LISTED ENTRIES Start Marker

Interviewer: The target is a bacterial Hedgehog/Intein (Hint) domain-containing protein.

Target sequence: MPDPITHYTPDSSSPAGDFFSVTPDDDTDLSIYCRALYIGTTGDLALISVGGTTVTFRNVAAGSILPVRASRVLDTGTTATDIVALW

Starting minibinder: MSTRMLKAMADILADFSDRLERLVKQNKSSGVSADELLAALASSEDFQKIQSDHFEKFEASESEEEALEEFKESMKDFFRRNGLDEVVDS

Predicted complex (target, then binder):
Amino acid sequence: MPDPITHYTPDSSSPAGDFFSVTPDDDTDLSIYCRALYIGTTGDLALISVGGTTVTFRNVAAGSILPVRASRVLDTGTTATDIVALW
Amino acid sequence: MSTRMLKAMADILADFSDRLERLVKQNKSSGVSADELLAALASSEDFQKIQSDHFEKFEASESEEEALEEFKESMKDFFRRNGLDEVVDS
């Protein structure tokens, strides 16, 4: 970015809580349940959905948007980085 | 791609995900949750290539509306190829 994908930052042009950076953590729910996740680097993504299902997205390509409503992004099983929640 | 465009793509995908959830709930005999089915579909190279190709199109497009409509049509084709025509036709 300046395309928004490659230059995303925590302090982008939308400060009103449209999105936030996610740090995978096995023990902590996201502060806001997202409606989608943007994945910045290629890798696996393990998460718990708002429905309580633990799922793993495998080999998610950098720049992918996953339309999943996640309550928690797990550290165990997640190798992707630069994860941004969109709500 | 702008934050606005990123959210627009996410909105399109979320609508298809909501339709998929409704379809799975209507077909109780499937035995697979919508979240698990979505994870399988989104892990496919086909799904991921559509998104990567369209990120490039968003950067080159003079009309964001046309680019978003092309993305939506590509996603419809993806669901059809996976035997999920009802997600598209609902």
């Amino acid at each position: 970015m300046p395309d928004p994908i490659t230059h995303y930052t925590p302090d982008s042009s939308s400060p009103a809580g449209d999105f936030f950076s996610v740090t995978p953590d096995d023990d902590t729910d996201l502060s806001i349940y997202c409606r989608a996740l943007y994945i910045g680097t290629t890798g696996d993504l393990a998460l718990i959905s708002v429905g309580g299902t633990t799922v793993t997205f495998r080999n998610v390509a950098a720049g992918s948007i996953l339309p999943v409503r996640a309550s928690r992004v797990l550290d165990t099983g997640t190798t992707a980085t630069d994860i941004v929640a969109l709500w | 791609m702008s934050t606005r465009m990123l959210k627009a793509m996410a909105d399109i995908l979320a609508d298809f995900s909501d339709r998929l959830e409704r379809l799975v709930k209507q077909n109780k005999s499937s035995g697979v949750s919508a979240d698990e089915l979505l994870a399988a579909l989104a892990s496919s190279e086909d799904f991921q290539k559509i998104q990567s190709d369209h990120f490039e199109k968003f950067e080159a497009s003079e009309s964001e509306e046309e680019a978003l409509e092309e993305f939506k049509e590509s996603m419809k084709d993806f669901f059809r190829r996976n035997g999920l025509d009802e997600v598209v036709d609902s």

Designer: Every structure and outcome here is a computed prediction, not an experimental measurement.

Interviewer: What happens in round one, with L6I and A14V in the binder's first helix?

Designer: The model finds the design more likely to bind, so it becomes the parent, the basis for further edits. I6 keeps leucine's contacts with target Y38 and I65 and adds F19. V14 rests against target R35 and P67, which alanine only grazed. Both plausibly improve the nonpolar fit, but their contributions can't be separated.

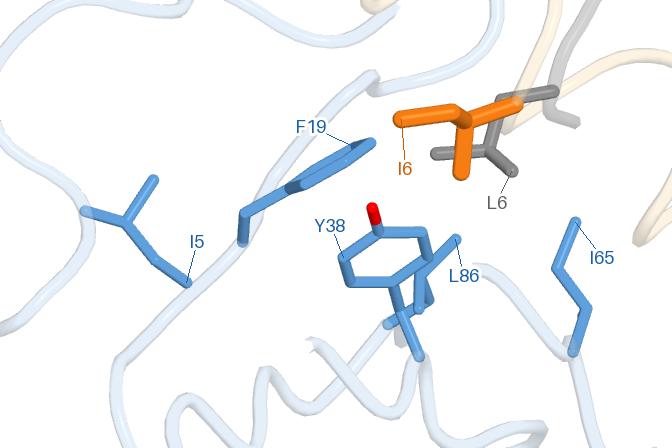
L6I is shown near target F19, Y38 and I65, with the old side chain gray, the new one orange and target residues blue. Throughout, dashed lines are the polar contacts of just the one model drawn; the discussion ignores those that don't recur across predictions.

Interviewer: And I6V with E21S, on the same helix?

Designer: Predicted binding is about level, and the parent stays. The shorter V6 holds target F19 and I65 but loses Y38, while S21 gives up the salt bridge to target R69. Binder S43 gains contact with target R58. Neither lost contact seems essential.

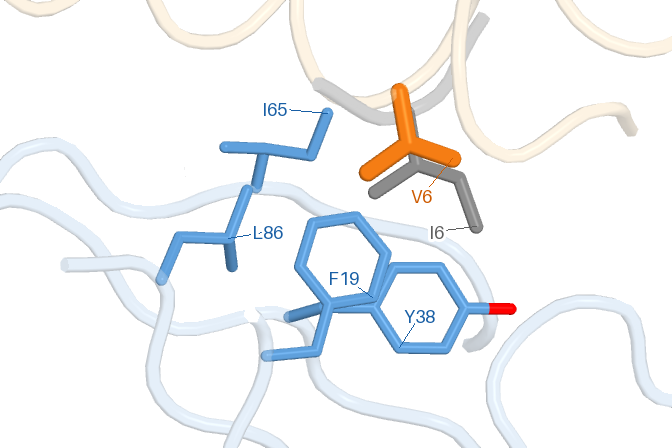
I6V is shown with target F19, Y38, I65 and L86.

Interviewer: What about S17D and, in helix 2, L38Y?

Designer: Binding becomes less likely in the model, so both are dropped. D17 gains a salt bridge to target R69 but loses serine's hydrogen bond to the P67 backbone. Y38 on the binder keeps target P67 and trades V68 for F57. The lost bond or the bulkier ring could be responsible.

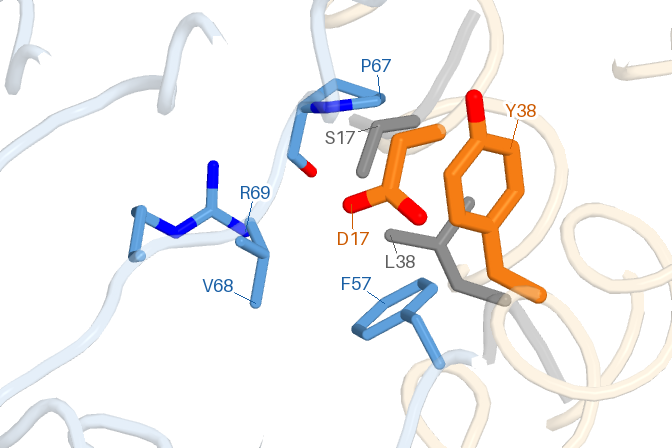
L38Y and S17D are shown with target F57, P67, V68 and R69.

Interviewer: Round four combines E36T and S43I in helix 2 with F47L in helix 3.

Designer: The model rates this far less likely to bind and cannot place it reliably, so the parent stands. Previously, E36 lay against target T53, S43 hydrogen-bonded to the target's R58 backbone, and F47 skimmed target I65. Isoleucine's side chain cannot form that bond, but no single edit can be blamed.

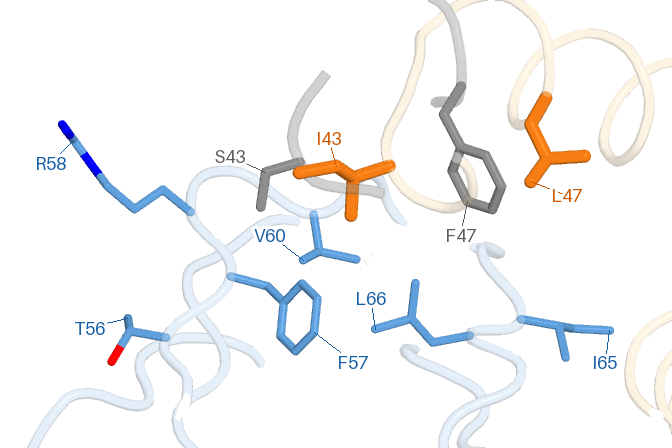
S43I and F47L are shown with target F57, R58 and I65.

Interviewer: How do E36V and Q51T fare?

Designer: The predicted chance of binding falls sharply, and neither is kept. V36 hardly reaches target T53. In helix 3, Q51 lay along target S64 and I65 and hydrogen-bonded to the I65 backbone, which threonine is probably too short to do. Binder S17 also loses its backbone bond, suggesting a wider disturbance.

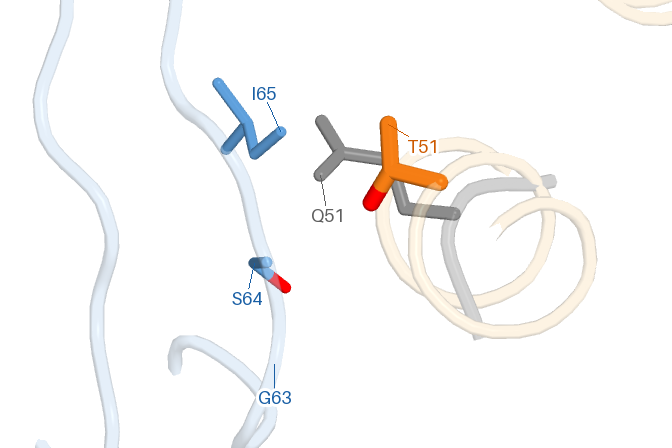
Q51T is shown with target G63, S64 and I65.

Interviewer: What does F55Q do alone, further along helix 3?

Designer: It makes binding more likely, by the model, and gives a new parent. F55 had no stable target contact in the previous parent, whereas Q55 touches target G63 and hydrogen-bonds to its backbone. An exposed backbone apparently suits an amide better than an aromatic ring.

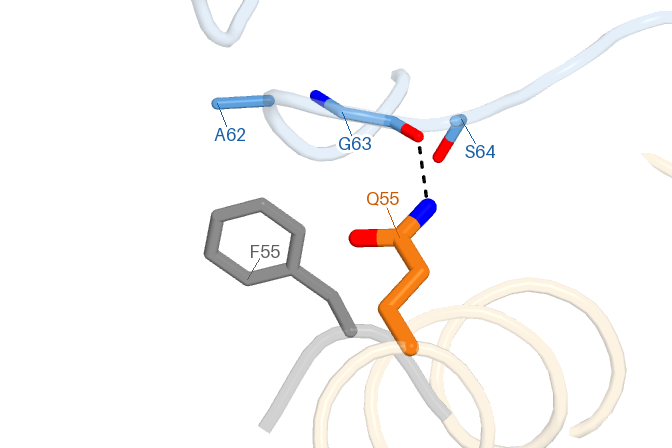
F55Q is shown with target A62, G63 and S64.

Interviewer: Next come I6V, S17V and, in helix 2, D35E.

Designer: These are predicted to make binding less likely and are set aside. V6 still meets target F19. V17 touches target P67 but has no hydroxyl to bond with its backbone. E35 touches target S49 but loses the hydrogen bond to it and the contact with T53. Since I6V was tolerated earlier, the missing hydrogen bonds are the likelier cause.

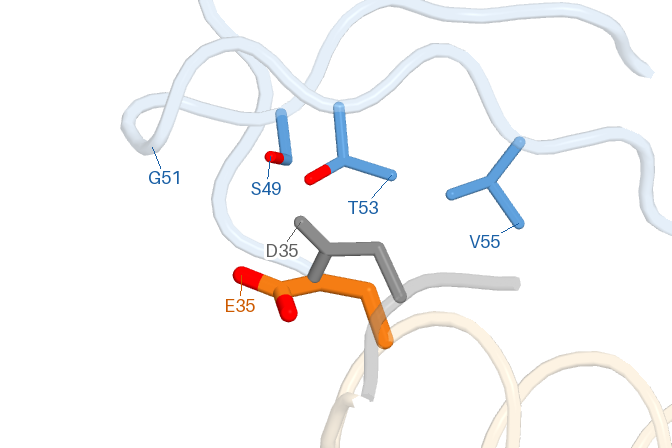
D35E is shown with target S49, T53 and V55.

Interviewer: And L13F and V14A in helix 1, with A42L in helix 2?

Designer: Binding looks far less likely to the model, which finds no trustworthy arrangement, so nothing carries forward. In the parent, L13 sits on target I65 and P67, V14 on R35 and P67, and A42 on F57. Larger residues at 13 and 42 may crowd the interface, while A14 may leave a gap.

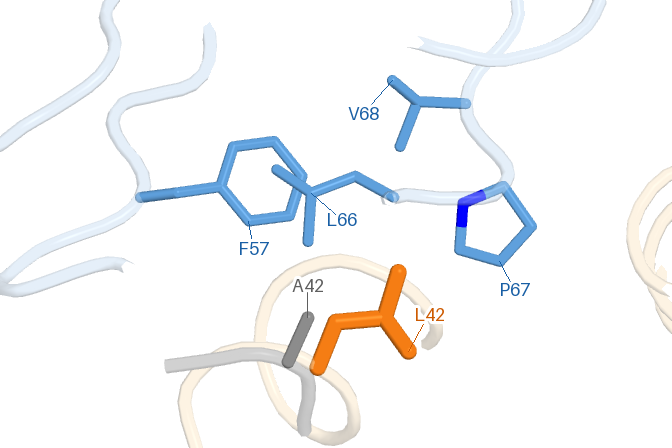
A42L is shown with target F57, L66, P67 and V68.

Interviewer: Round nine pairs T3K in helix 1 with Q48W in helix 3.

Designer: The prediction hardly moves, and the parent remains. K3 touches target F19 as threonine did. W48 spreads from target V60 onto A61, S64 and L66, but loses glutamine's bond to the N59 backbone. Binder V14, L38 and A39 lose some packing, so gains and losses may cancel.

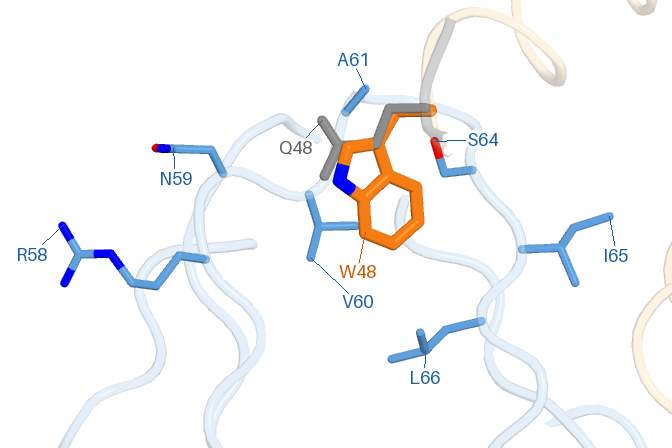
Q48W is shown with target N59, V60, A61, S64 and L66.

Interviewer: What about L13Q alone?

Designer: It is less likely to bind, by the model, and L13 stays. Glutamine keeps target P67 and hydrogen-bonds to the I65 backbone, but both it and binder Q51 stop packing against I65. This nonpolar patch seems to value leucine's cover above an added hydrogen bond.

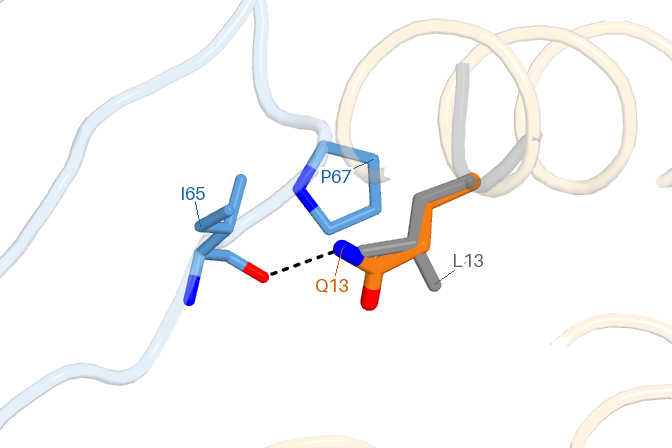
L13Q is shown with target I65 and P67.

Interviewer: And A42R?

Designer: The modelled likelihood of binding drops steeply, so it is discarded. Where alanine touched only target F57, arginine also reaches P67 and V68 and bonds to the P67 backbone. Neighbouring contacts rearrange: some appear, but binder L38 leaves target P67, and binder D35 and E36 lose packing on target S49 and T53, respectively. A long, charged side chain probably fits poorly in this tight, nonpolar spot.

LISTED ENTRIES End Marker

If a line in the records includes "against", it counts toward the total; report that total by itself.

3